Planning and preparation
“Here, the Commonwealth presented evidence of substantial planning and preparation by Wesley.
“He called in absent from work the morning of the attack. He drove to a nearby parking lot and left his keys in the ignition of his vehicle. He brought gloves with him, which he dropped after the attack.
“The first time Wesley passed his victim, he kept his head down so she would not see his face. Wesley wore a medical mask even though he was outside, which further obstructed the view of his face.
“He allowed Carrington to pass him, before following her to a more remote location—the fitness loop. And he waited for her to exit the loop before he ambushed her.
“Wesley also engaged in certain behavior after the attack that indicated an effort to conceal his crimes. … Wesley removed certain outer garments after the attack. When he encountered law enforcement, he sought to avoid them and then lied about why he was in the area.
“Further, as the Commonwealth points out, Wesley’s phone calls that he made from jail demonstrate his decision-making at the time of the incident. Wesley called himself ‘stupid’ for the way he got caught and lamented that he had been outside the police ‘perimeter’ and then was spotted when he returned. …
“[T]he fact finder ‘was free to reject [Wesley]’s evidence and find that he failed to prove his insanity defense.’ …
“A reasonable fact finder, based on the evidence presented by the Commonwealth of Wesley’s planning and concealment, could have rejected Wesley’s insanity defense.

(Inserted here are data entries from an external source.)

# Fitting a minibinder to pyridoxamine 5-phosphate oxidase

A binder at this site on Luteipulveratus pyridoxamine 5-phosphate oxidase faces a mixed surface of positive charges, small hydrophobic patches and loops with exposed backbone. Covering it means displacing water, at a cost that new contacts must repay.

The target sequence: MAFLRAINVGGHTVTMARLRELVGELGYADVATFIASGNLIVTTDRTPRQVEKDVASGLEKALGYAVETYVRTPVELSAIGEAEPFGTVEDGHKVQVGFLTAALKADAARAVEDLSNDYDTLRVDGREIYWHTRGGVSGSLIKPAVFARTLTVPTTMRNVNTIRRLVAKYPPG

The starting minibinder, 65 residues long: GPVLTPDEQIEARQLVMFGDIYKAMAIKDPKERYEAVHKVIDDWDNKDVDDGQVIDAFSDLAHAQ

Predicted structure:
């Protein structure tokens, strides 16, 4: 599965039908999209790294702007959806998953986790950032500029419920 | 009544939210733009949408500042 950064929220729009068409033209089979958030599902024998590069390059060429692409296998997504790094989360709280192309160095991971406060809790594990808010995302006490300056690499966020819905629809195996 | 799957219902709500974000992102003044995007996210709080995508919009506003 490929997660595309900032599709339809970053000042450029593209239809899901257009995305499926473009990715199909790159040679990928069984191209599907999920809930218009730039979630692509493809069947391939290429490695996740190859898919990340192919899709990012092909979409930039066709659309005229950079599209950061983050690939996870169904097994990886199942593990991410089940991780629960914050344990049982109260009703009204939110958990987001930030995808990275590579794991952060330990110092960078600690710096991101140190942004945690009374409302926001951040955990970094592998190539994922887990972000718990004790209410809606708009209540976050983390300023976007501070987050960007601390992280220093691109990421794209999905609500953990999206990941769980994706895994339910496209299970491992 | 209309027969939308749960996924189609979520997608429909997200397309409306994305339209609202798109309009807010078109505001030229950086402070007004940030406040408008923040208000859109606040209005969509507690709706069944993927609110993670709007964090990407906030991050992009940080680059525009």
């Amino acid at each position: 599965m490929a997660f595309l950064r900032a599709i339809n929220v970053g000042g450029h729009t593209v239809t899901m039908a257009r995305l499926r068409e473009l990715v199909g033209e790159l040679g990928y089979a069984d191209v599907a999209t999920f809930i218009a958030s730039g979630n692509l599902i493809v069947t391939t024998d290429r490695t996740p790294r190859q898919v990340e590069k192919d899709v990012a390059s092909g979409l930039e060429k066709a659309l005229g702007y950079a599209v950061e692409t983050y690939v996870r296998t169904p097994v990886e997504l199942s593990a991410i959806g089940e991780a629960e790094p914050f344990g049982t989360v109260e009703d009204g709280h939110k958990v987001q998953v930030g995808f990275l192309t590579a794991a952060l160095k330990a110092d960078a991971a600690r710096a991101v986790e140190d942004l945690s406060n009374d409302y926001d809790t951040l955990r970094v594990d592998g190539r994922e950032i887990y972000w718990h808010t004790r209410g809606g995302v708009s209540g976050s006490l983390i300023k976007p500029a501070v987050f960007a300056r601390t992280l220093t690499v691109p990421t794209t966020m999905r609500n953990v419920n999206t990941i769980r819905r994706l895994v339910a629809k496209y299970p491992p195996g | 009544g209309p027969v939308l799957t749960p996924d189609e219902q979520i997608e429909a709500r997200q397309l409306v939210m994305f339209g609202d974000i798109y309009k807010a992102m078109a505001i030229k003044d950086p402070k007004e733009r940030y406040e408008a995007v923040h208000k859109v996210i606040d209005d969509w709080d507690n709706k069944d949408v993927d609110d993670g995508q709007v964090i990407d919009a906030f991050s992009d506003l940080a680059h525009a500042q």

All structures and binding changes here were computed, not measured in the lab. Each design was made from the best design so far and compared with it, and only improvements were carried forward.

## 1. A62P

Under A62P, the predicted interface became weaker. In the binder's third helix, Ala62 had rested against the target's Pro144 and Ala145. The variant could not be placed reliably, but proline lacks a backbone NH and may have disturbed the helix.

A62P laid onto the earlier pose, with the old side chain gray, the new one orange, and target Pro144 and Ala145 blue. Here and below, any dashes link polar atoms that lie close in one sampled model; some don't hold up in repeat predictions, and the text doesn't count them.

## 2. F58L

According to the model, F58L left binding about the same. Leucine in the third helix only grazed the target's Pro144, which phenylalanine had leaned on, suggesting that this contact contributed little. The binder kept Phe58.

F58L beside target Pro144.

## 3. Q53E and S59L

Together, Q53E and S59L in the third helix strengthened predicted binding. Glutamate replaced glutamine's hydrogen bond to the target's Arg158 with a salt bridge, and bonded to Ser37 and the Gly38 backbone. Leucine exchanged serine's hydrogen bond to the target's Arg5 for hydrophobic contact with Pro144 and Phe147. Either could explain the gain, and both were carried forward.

“Because its fact finding was not plainly wrong or without evidence to support it, the trial court did not err in denying the motions to strike.”
Affirmed.
Wesley v. Commonwealth, Record No. 1694-22-2, Aug. 22, 2023. CAV (unpublished opinion) (Fulton III) From the Circuit Court of Fairfax County. (Smith) Zachary J. Stafford for appellant. Jason A. Faw, Jason S. Miyares for appellee. VLW 023-7-333, 14 pp.